PeerJ Comput Sci. 2023 Nov 17:9:e1674. doi: 10.7717/peerj-cs.1674. eCollection 2023.

Abstract

Software-defined networking (SDN) faces many of the same security threats as traditional networks. The separation of the SDN control plane and data plane makes the controller more vulnerable to cyber attacks. The conventional "perimeter defense" network security model cannot prevent lateral movement attacks caused by malicious insider users or hardware and software vulnerabilities. The "zero trust architecture" has become a new security network model to protect enterprise network security. In this article, we propose an intelligent zero-trust security framework IZTSDN for the software-defined networking by integrating deep learning and zero-trust architecture, which adopts zero-trust architecture to protect every resource and network connection in the network. IZTSDN uses a traffic anomaly detection mode CALSeq2Seql based on a deep learning algorithm to analyze users' network behavior in real-time and achieve continuous tracking and analysis of users, restrict malicious users from accessing network resources, and realize the dynamic authorization process. Finally, the Mininet simulation platform is extended to build the simulation platform MiniIZTA supporting zero-trust architecture and the proposed security framework IZTSDN is experimentally analyzed. The experimental results show that the IZTSDN security framework can provide about 80.5% of throughput when the network is attacked. The accuracy of abnormal traffic detection reaches 99.56% on the SDN dataset, which verifies that the reliability and availability of the IZTSDN security framework are verified.
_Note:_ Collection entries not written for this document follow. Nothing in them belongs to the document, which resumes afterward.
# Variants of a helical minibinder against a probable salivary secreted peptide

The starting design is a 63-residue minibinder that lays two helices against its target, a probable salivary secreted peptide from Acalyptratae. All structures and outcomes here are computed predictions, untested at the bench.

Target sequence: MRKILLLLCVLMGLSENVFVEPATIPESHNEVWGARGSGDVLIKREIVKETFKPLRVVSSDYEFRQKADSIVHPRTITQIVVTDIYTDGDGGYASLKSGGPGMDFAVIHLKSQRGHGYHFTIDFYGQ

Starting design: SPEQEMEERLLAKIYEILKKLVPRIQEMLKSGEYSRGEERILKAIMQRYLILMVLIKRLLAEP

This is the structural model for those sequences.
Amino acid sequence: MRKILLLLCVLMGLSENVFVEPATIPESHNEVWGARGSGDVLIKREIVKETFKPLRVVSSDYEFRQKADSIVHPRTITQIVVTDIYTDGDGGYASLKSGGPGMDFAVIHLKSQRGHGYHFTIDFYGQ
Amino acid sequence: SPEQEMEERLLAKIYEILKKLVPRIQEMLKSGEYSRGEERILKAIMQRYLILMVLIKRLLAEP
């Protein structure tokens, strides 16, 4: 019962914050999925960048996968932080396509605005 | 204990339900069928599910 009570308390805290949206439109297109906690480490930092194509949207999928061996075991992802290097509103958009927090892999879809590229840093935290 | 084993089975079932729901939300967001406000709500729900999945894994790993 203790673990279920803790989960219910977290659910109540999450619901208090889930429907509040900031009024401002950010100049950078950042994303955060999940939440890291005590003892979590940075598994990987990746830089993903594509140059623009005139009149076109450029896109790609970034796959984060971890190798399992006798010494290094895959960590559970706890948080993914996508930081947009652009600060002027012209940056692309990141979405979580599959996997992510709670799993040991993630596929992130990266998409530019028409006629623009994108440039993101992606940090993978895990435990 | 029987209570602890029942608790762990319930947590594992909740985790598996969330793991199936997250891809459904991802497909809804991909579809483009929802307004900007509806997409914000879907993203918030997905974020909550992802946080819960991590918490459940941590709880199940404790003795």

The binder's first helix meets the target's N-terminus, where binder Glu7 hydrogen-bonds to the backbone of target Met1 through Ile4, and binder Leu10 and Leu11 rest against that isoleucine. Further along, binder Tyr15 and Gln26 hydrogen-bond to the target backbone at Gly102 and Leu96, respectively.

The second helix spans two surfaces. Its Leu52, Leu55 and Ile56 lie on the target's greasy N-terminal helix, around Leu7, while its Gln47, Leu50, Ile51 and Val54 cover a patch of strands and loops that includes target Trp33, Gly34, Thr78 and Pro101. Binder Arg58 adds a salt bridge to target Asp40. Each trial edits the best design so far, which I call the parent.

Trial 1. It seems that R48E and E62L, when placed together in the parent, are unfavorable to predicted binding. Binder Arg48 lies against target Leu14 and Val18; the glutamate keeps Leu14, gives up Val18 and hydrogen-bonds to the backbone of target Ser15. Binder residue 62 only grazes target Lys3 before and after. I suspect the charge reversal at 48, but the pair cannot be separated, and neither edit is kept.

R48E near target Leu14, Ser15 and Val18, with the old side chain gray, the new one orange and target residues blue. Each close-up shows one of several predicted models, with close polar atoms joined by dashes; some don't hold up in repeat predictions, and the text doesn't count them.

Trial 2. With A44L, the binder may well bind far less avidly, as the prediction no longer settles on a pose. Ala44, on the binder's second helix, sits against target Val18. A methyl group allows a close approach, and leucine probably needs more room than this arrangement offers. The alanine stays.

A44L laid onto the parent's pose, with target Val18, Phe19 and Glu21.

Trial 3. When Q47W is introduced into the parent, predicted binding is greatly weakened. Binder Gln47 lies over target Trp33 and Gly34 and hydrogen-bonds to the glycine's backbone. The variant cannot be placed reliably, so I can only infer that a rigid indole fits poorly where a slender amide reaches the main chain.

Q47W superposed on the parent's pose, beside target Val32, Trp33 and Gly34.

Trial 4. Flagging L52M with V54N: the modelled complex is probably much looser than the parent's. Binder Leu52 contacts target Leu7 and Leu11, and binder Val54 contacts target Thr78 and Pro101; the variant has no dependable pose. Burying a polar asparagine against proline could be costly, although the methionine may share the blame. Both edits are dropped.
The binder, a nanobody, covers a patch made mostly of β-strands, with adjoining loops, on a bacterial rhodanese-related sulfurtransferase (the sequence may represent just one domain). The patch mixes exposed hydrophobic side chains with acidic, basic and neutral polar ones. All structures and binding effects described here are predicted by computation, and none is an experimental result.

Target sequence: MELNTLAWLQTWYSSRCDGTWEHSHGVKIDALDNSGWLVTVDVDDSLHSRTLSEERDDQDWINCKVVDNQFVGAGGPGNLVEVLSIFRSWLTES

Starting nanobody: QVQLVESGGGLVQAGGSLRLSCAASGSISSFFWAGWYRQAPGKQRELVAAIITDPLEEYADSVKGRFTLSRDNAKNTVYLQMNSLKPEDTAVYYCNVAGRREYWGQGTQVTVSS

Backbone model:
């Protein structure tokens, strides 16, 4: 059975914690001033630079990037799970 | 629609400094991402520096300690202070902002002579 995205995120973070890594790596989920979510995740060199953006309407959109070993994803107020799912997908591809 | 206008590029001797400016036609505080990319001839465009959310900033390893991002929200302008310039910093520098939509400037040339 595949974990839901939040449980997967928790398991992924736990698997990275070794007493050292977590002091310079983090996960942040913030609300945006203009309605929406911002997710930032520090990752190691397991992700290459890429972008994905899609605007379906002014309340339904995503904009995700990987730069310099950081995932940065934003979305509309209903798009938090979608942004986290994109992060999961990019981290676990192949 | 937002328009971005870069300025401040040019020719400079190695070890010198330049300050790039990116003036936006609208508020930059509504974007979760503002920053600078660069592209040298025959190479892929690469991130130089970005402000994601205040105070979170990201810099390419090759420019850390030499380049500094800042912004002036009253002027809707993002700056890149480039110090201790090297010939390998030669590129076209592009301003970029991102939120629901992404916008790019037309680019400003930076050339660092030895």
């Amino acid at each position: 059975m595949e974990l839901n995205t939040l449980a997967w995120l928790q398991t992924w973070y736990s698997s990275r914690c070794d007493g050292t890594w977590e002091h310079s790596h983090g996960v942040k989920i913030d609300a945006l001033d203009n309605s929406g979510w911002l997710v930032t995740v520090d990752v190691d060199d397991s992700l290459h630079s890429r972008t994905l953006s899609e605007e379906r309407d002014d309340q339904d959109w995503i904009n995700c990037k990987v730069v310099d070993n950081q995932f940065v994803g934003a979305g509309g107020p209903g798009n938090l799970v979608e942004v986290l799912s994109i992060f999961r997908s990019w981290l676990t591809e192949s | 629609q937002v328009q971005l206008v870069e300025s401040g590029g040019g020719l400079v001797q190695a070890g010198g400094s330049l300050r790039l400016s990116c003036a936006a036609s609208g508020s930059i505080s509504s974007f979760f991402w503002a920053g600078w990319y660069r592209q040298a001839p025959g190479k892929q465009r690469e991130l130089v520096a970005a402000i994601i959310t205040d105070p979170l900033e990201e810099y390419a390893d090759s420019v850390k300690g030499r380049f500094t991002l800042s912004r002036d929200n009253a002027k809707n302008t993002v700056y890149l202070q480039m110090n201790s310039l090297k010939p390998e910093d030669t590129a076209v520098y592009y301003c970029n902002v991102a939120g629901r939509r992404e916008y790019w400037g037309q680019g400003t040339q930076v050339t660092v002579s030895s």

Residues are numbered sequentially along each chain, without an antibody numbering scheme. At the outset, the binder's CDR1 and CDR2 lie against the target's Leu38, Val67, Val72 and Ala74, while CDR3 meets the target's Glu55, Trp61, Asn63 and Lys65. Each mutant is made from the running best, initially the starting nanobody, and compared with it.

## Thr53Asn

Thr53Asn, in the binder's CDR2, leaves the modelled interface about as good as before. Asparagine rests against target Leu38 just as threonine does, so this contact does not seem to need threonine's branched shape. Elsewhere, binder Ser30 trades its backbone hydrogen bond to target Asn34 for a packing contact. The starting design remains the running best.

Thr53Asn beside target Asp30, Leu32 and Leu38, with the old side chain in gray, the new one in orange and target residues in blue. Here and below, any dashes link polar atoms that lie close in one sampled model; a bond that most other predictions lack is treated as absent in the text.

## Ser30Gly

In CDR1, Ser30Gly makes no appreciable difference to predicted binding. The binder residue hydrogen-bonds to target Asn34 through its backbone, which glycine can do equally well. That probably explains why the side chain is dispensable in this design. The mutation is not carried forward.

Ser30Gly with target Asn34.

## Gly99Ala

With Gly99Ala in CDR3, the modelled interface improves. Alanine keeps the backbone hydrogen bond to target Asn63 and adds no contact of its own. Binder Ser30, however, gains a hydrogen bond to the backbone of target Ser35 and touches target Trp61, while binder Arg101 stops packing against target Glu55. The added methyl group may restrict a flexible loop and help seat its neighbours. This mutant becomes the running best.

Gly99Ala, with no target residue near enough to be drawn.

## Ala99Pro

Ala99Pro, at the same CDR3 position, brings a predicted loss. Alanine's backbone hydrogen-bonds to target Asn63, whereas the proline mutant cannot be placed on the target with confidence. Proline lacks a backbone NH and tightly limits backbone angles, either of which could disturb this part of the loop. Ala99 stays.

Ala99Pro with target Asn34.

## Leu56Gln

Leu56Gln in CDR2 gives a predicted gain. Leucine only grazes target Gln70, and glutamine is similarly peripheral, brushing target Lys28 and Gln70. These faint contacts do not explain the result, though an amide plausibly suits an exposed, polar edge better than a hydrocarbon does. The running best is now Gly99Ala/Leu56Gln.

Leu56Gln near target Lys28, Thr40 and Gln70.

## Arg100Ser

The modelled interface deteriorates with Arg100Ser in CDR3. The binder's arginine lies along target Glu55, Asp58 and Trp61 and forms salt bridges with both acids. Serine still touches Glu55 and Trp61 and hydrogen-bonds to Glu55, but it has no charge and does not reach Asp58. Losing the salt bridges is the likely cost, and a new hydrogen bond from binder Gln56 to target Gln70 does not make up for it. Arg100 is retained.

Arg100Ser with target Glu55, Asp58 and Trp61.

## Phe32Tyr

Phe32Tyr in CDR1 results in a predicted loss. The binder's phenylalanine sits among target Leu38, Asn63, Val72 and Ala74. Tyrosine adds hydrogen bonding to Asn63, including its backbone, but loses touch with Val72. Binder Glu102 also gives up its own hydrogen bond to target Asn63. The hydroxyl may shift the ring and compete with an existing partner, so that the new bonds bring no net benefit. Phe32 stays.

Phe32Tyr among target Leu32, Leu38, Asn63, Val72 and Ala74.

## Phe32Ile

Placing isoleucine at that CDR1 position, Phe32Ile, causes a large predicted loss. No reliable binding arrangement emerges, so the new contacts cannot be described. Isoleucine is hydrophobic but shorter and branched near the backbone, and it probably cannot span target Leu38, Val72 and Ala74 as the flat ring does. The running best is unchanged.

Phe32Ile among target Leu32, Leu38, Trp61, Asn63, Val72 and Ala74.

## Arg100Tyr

Keywords: Abnormal flow detection; Deep learning; Dynamic authentication authorization; Software-defined networking; Zero trust architecture.

Grants and funding

This work was supported by the National Natural Science Foundation of China (Grant Nos. 61461027), the Gansu Provincial Science and Technology Program Fund (20JR5RA467), and the Lanzhou University of Technology Graduate Program. The funders had no role in study design, data collection and analysis, decision to publish, or preparation of the manuscript.